In the 1940s Lewis led a series of strikes that resulted in increased wages for miners. This resulted a growth in union members to 500,000. Congress responded to the success of unions such as the UMWA by passing the Taft-Hartley Act (1947) that placed new restrictions on trade unions. Lewis held the post of president of the United Mine Workers of America until 1960.
John Llewellyn Lewis, who served as chairman of the UMWA's Welfare and Retirement Fund after his retirement, died in Washington on 11th June, 1969.

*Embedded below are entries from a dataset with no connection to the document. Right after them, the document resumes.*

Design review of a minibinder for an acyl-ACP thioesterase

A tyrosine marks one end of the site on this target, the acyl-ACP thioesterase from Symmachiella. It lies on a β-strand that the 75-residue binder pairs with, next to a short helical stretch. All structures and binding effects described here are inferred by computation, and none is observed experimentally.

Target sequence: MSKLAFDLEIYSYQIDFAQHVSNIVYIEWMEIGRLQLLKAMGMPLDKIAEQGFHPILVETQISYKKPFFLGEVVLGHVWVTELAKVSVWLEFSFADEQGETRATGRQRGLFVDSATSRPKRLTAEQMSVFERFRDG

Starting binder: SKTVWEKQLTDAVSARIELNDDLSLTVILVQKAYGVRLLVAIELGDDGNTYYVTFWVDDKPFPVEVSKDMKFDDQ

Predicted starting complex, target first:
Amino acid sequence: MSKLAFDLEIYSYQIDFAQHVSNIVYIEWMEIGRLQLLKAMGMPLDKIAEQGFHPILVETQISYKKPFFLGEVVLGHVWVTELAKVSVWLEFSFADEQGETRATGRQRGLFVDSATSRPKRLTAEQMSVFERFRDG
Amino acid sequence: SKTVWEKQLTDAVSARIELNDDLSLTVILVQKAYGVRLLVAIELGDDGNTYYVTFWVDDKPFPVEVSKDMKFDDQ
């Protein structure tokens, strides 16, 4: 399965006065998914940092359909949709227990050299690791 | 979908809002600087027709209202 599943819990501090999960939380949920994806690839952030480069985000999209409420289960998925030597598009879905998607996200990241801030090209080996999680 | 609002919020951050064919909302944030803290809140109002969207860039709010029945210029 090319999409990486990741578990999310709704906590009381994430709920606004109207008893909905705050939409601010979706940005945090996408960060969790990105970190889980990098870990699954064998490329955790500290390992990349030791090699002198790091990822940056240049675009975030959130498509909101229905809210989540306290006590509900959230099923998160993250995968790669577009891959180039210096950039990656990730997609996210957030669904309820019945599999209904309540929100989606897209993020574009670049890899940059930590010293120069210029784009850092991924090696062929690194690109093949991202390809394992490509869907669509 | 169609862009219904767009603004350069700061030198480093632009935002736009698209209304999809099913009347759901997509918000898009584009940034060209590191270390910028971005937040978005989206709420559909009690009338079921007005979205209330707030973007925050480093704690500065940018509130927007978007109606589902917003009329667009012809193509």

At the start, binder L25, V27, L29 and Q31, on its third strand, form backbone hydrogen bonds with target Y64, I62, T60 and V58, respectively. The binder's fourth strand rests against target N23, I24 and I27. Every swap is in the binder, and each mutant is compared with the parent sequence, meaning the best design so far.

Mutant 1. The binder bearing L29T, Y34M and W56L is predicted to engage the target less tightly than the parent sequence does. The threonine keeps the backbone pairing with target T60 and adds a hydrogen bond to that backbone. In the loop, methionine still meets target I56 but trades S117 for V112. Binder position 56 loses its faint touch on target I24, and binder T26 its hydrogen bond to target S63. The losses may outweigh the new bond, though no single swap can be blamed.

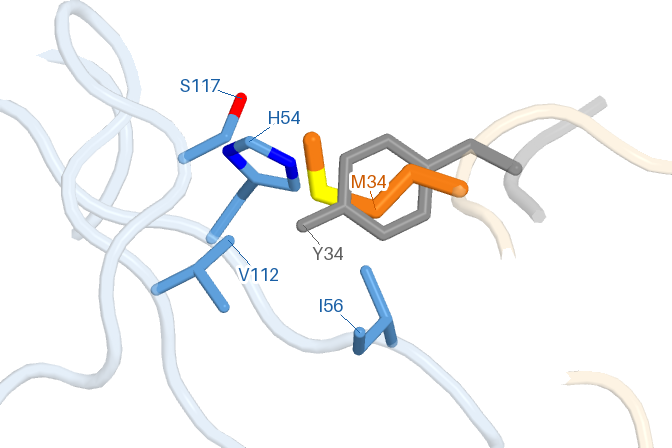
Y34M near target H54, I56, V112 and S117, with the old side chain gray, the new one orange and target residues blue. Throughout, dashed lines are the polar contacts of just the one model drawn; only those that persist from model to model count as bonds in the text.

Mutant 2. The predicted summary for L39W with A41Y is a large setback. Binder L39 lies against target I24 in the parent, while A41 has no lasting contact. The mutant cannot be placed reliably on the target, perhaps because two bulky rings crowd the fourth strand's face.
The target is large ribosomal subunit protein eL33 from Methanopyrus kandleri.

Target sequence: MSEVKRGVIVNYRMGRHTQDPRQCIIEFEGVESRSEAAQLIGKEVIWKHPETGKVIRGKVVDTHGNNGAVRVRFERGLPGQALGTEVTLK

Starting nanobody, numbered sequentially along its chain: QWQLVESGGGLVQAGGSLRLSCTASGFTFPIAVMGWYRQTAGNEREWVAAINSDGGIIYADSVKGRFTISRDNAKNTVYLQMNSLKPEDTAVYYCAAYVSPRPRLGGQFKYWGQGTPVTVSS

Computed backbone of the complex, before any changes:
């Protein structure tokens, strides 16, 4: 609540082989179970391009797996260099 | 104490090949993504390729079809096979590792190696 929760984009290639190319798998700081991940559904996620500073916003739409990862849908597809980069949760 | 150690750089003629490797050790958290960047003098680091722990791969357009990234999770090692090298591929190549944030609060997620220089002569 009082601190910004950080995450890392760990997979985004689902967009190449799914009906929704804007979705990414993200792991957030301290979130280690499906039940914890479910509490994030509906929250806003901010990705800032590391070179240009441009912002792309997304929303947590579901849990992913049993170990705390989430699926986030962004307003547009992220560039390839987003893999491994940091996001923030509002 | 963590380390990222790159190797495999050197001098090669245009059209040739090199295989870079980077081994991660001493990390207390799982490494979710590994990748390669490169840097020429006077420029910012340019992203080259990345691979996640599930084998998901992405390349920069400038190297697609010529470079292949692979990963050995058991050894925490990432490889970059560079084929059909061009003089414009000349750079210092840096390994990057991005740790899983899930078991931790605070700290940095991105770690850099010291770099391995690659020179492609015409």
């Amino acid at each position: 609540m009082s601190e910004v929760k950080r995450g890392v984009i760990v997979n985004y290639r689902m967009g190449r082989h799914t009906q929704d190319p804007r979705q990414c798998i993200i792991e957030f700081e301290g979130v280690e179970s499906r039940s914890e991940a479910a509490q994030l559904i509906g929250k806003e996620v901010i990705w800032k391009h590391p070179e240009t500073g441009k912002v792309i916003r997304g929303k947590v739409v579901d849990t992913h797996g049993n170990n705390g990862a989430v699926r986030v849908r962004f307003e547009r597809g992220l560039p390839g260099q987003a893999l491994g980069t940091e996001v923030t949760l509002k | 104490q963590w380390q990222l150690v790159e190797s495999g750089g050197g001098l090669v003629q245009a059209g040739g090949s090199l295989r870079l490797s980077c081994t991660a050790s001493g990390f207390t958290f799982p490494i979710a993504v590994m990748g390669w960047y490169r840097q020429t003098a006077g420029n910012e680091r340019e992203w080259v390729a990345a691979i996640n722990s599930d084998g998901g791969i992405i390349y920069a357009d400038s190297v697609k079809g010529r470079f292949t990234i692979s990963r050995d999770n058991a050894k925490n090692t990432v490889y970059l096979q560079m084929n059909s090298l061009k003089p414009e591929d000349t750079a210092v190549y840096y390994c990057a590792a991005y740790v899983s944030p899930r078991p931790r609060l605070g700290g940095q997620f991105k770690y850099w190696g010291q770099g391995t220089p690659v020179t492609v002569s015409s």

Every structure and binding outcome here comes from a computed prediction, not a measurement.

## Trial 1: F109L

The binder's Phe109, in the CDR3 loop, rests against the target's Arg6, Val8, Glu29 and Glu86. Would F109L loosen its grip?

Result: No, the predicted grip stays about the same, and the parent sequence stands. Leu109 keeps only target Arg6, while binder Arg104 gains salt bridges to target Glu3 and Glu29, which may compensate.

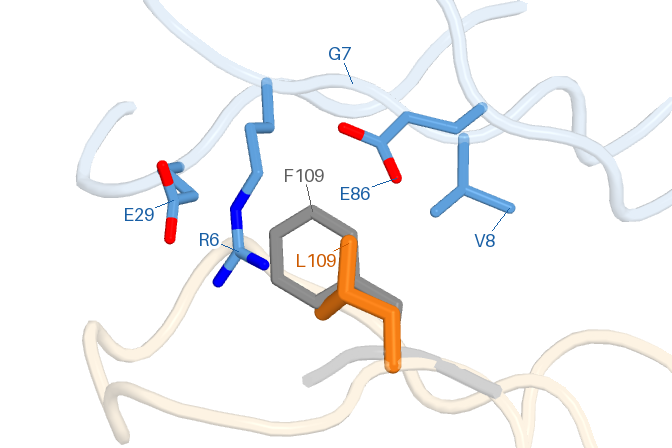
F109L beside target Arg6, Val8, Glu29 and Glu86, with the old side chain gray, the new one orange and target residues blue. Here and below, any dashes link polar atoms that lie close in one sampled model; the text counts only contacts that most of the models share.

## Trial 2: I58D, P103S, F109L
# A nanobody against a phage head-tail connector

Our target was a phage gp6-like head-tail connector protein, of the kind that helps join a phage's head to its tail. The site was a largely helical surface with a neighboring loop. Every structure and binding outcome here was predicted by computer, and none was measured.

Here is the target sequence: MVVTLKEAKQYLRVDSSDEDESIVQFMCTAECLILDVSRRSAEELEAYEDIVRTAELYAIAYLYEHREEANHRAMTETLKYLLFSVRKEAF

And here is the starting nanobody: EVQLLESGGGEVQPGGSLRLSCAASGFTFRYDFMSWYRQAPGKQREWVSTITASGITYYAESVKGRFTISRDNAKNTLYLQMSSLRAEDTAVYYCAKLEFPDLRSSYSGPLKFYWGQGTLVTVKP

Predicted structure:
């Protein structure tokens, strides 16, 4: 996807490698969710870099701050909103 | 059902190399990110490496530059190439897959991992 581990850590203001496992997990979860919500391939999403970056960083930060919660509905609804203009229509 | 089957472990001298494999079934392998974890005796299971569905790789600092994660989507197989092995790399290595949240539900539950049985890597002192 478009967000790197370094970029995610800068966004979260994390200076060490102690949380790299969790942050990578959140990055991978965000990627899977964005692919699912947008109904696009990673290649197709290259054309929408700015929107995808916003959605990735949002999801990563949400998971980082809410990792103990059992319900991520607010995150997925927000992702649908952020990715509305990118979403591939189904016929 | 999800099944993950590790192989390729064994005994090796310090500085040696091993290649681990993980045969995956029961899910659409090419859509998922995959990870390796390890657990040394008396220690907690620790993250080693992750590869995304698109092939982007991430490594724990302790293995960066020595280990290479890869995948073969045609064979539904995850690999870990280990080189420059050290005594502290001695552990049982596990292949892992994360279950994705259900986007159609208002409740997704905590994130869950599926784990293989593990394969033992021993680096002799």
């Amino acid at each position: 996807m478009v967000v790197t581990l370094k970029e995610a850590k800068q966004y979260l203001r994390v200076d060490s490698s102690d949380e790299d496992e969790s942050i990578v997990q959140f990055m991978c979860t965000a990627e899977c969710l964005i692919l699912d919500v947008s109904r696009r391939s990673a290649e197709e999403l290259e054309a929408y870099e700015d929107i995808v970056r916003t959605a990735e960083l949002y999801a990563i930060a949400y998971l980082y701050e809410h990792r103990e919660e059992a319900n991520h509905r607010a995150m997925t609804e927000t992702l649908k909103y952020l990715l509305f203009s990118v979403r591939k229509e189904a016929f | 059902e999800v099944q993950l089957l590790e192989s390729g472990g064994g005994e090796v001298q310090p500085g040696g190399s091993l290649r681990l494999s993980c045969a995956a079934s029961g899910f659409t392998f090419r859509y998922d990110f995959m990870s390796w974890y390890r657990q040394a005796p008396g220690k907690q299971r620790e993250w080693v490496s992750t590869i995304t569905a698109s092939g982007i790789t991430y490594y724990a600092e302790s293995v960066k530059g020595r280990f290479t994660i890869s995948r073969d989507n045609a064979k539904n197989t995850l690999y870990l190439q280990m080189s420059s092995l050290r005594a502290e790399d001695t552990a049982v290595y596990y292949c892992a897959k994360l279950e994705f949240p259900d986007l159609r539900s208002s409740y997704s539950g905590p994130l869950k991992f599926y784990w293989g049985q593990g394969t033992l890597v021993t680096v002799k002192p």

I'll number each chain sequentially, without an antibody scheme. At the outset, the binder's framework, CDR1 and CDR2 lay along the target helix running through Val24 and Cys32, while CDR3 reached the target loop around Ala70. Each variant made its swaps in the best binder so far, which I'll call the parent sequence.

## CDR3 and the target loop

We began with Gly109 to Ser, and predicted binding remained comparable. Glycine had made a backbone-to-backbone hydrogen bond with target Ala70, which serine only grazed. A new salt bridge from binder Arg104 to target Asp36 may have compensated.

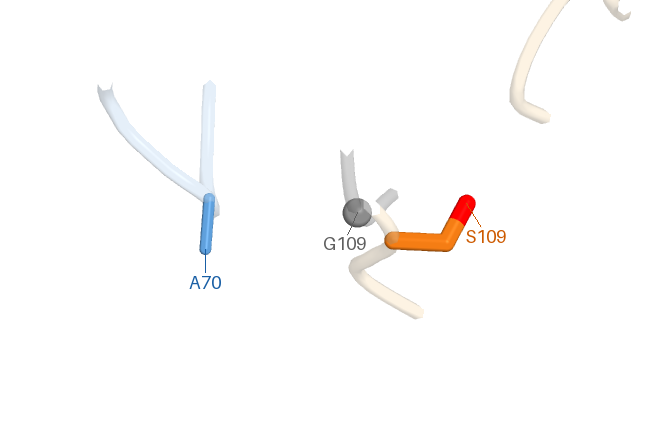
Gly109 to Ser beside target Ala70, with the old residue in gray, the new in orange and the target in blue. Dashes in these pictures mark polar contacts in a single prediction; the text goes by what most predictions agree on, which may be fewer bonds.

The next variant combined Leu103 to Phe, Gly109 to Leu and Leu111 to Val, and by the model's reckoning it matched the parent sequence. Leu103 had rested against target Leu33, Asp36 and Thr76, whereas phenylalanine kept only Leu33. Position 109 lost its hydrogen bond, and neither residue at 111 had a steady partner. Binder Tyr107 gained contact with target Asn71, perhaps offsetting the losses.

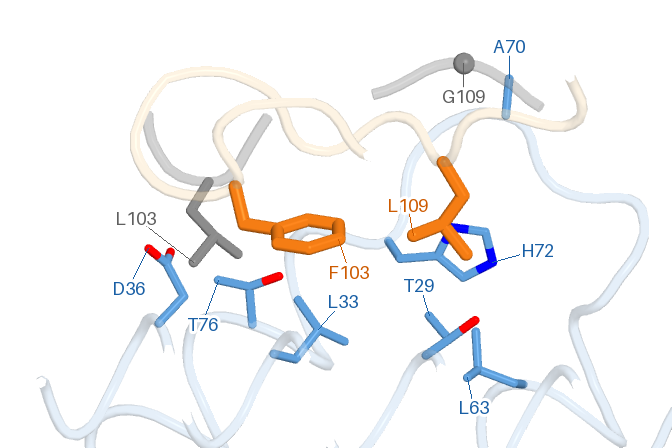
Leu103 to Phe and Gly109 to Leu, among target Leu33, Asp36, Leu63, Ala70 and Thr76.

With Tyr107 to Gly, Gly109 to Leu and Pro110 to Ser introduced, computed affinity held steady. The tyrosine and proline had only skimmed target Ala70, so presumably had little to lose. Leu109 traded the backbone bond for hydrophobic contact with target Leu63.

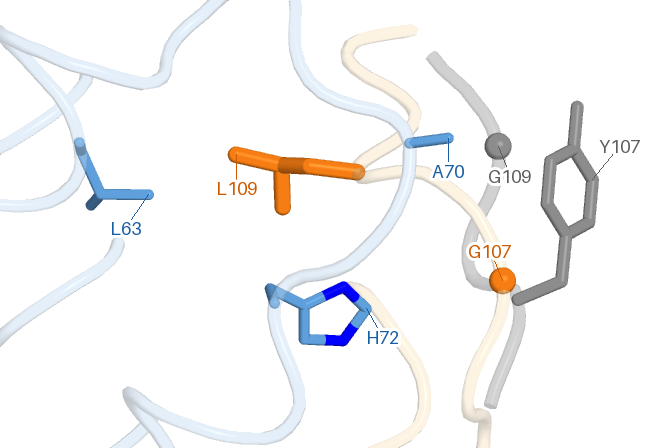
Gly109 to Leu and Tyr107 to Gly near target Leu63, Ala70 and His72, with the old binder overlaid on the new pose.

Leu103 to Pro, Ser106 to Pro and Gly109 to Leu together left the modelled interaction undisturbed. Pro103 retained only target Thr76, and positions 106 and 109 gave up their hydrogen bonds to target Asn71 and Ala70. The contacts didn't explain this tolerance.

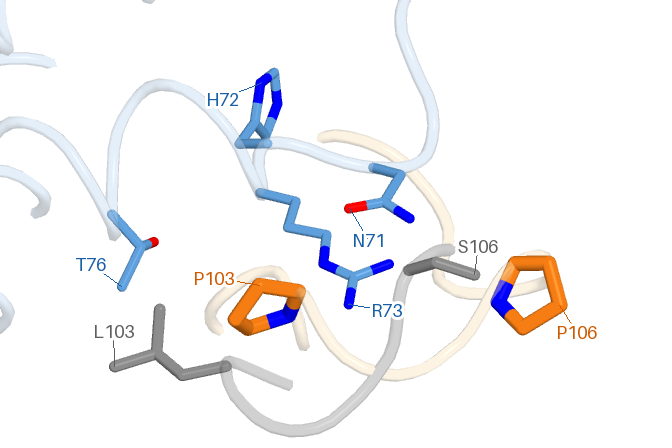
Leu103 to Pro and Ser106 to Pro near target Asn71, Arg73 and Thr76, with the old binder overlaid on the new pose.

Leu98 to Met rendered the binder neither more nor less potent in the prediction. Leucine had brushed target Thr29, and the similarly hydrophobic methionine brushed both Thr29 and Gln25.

From http://www.spartacus.schoolnet.co.uk/USAlewisJL.htm
Lewis, Lena Morrow (1862-1950)
Lena Morrow Lewis was born in 1862. As a young woman she joined the Women's Christian Temperance Union (WCTU). Later she became active in the women's suffrage campaign in San Francisco and attended the Karl Marx Club in Oakland.
In April 1902 Lena Morrow Lewis joined the Socialist Party of America. Lena became a full-time political organizer and later claimed that over a 30 year period she "covered every state in the union except Mississippi in organization and educational work". In 1907 Lena became the first woman to be elected to the National Executive Committee of the Socialist Party. She also organized the Alaska Territorial Socialist Party and served as vice-president of the Alaska Labor Union.
In 1920 Lena Morrow Lewis took charge of the Eugene V. Debs campaign in the North-West and supported Robert LaFollette and Burton K. Wheeler in 1924. She also served as State Secretary of the California Socialist Party from 1925 to 1930 and was editor of the Labor World from 1925 to 1931.
In 1932 she managed the Socialist campaign in Salt Lake City as well as working for the party in Wyoming, Colorado, Utah and Idaho.
Lena Morrow Lewis complained that the Socialist Party of America "became a party of dictators and lost its democratic soul" and in March 1936 joined the American Labor Party. Lena Morrow Lewis died in 1950.